[[ Given data open ]]
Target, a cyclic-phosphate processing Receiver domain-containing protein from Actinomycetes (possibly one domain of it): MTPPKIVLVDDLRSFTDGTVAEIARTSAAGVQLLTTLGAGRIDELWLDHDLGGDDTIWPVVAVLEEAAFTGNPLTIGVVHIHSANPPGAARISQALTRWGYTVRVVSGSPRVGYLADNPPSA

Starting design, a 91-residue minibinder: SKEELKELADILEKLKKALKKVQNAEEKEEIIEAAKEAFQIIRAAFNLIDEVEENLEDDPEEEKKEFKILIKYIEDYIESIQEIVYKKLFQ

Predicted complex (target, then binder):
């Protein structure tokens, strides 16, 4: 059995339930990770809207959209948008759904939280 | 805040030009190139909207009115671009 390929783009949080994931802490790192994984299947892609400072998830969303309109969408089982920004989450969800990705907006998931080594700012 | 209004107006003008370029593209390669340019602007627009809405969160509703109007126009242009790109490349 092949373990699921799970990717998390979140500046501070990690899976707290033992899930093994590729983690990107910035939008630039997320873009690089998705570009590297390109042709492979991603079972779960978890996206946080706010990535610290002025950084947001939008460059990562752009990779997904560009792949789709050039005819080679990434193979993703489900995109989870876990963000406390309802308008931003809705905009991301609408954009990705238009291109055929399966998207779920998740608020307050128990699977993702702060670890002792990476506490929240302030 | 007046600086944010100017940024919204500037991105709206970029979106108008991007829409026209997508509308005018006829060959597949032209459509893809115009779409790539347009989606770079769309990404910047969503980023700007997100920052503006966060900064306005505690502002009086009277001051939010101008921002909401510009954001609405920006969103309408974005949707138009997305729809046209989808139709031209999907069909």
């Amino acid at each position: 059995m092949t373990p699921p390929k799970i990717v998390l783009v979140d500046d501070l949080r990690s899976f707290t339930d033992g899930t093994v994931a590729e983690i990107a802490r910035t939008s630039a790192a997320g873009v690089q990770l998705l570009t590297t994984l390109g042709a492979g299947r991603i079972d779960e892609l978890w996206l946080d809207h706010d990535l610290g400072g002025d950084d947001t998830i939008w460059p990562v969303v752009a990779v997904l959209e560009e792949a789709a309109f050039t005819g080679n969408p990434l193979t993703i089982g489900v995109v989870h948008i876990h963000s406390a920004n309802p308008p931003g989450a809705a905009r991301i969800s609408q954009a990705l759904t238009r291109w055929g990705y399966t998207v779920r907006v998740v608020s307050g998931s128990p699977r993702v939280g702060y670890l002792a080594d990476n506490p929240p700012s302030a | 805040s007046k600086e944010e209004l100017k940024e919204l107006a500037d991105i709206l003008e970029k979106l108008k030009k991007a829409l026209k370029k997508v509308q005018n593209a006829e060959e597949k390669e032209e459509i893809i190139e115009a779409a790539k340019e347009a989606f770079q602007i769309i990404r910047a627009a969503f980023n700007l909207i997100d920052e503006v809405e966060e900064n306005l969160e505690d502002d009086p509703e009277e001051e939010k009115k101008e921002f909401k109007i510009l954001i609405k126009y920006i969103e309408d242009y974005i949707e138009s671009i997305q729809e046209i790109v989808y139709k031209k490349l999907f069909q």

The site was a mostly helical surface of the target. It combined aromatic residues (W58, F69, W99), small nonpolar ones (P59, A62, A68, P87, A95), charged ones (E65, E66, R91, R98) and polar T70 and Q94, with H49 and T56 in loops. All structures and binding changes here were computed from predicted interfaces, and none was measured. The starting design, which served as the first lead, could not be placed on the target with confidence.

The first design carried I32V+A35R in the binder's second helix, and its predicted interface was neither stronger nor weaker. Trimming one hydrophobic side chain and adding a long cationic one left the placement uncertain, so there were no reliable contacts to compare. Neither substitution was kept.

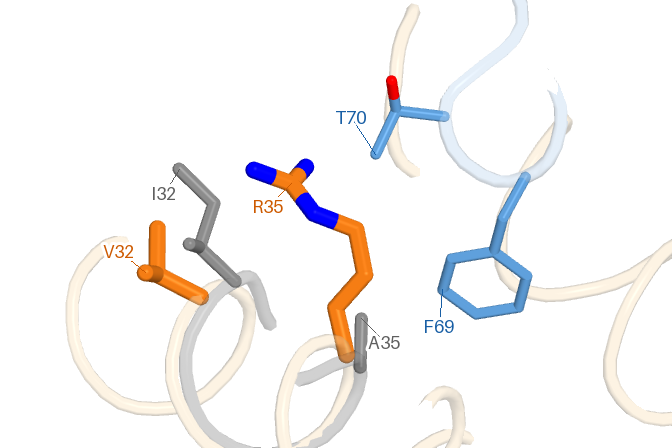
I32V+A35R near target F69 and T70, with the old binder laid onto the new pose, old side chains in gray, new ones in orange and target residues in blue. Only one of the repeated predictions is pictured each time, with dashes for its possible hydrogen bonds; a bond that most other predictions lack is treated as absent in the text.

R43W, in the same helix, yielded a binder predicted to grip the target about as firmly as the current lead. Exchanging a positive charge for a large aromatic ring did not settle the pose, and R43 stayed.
[[ Given data closed ]]
Exercise details: Would you copy out the data exactly, leaving every picture out?

Written answer:
Target, a cyclic-phosphate processing Receiver domain-containing protein from Actinomycetes (possibly one domain of it): MTPPKIVLVDDLRSFTDGTVAEIARTSAAGVQLLTTLGAGRIDELWLDHDLGGDDTIWPVVAVLEEAAFTGNPLTIGVVHIHSANPPGAARISQALTRWGYTVRVVSGSPRVGYLADNPPSA

Starting design, a 91-residue minibinder: SKEELKELADILEKLKKALKKVQNAEEKEEIIEAAKEAFQIIRAAFNLIDEVEENLEDDPEEEKKEFKILIKYIEDYIESIQEIVYKKLFQ

Predicted complex (target, then binder):
């Protein structure tokens, strides 16, 4: 059995339930990770809207959209948008759904939280 | 805040030009190139909207009115671009 390929783009949080994931802490790192994984299947892609400072998830969303309109969408089982920004989450969800990705907006998931080594700012 | 209004107006003008370029593209390669340019602007627009809405969160509703109007126009242009790109490349 092949373990699921799970990717998390979140500046501070990690899976707290033992899930093994590729983690990107910035939008630039997320873009690089998705570009590297390109042709492979991603079972779960978890996206946080706010990535610290002025950084947001939008460059990562752009990779997904560009792949789709050039005819080679990434193979993703489900995109989870876990963000406390309802308008931003809705905009991301609408954009990705238009291109055929399966998207779920998740608020307050128990699977993702702060670890002792990476506490929240302030 | 007046600086944010100017940024919204500037991105709206970029979106108008991007829409026209997508509308005018006829060959597949032209459509893809115009779409790539347009989606770079769309990404910047969503980023700007997100920052503006966060900064306005505690502002009086009277001051939010101008921002909401510009954001609405920006969103309408974005949707138009997305729809046209989808139709031209999907069909």
């Amino acid at each position: 059995m092949t373990p699921p390929k799970i990717v998390l783009v979140d500046d501070l949080r990690s899976f707290t339930d033992g899930t093994v994931a590729e983690i990107a802490r910035t939008s630039a790192a997320g873009v690089q990770l998705l570009t590297t994984l390109g042709a492979g299947r991603i079972d779960e892609l978890w996206l946080d809207h706010d990535l610290g400072g002025d950084d947001t998830i939008w460059p990562v969303v752009a990779v997904l959209e560009e792949a789709a309109f050039t005819g080679n969408p990434l193979t993703i089982g489900v995109v989870h948008i876990h963000s406390a920004n309802p308008p931003g989450a809705a905009r991301i969800s609408q954009a990705l759904t238009r291109w055929g990705y399966t998207v779920r907006v998740v608020s307050g998931s128990p699977r993702v939280g702060y670890l002792a080594d990476n506490p929240p700012s302030a | 805040s007046k600086e944010e209004l100017k940024e919204l107006a500037d991105i709206l003008e970029k979106l108008k030009k991007a829409l026209k370029k997508v509308q005018n593209a006829e060959e597949k390669e032209e459509i893809i190139e115009a779409a790539k340019e347009a989606f770079q602007i769309i990404r910047a627009a969503f980023n700007l909207i997100d920052e503006v809405e966060e900064n306005l969160e505690d502002d009086p509703e009277e001051e939010k009115k101008e921002f909401k109007i510009l954001i609405k126009y920006i969103e309408d242009y974005i949707e138009s671009i997305q729809e046209i790109v989808y139709k031209k490349l999907f069909q």

The site was a mostly helical surface of the target. It combined aromatic residues (W58, F69, W99), small nonpolar ones (P59, A62, A68, P87, A95), charged ones (E65, E66, R91, R98) and polar T70 and Q94, with H49 and T56 in loops. All structures and binding changes here were computed from predicted interfaces, and none was measured. The starting design, which served as the first lead, could not be placed on the target with confidence.

The first design carried I32V+A35R in the binder's second helix, and its predicted interface was neither stronger nor weaker. Trimming one hydrophobic side chain and adding a long cationic one left the placement uncertain, so there were no reliable contacts to compare. Neither substitution was kept.

I32V+A35R near target F69 and T70, with the old binder laid onto the new pose, old side chains in gray, new ones in orange and target residues in blue. Only one of the repeated predictions is pictured each time, with dashes for its possible hydrogen bonds; a bond that most other predictions lack is treated as absent in the text.

R43W, in the same helix, yielded a binder predicted to grip the target about as firmly as the current lead. Exchanging a positive charge for a large aromatic ring did not settle the pose, and R43 stayed.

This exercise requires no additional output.